AIM OF THE EXERCISE:
Count the lines in the entries below that mention the string "Beta", then write that number by itself.

Start of RECORDS PROVIDED

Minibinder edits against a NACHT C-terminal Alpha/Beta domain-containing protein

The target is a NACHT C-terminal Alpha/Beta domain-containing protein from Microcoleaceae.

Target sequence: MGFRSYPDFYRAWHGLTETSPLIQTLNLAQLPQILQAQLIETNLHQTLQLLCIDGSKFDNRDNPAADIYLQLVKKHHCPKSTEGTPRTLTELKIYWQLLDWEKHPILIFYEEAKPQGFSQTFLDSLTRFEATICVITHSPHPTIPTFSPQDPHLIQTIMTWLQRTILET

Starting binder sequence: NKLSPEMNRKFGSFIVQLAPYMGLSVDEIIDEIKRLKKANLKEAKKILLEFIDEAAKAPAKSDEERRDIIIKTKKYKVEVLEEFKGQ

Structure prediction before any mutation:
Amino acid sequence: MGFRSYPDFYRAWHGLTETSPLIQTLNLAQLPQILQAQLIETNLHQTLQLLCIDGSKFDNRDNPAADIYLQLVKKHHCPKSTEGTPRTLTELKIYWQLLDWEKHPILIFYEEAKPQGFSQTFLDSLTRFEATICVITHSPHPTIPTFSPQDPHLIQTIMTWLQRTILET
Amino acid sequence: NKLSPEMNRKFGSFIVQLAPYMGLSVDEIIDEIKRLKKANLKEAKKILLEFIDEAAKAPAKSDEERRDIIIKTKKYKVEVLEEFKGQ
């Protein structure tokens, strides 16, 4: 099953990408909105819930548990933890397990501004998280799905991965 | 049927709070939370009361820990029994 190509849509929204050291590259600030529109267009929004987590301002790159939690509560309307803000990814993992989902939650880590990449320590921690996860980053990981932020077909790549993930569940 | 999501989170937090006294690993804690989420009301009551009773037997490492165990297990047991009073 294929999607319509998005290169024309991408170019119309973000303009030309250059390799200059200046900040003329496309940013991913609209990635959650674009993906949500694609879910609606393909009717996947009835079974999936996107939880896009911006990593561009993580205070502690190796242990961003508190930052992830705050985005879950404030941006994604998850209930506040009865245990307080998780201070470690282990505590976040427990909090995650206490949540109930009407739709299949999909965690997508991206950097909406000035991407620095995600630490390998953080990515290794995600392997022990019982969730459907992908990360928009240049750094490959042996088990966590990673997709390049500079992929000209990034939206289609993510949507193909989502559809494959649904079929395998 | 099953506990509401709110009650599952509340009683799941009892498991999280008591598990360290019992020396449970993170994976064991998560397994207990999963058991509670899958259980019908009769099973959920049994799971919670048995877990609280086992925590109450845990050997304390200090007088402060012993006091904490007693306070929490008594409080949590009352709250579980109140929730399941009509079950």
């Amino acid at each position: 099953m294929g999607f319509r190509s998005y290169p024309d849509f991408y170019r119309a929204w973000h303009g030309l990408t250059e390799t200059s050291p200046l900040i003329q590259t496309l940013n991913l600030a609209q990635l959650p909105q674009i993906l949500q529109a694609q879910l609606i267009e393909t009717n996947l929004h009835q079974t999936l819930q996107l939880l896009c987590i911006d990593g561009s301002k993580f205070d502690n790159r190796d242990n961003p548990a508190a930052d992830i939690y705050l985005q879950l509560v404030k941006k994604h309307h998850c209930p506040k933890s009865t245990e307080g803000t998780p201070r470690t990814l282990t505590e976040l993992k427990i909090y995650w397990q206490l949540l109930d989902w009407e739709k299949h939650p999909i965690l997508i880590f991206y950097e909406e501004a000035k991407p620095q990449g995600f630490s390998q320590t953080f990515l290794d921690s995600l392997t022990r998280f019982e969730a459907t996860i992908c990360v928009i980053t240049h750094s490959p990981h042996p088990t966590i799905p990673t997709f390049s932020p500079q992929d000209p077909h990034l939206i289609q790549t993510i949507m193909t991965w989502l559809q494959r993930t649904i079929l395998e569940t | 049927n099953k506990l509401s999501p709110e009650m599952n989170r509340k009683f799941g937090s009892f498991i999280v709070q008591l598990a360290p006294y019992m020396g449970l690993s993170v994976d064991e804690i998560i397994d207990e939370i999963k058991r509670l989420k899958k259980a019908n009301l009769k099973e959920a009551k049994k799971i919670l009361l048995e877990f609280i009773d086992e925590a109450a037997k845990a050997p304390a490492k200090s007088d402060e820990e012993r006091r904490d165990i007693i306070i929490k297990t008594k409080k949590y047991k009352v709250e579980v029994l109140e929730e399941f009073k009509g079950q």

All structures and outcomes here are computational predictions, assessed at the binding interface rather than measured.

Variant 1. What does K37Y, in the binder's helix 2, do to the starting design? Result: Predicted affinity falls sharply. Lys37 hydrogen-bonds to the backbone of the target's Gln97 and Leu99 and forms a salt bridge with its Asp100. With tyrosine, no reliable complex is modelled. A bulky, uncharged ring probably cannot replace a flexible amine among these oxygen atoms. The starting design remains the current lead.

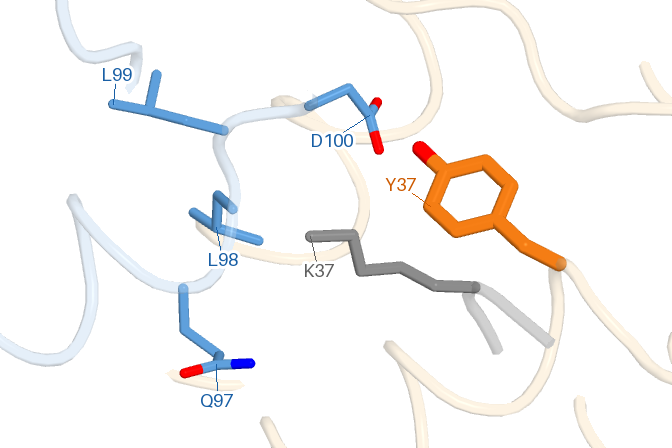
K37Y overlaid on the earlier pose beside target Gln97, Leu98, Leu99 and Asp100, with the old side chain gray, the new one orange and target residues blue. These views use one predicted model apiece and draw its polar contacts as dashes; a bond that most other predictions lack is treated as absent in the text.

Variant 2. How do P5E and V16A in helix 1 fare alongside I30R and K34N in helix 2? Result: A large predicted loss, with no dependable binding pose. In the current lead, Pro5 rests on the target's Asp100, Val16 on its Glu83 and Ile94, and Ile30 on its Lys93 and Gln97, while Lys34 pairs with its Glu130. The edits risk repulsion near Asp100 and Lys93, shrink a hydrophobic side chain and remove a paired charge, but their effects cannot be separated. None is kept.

End of RECORDS PROVIDED

EXPECTED OUTPUT:
2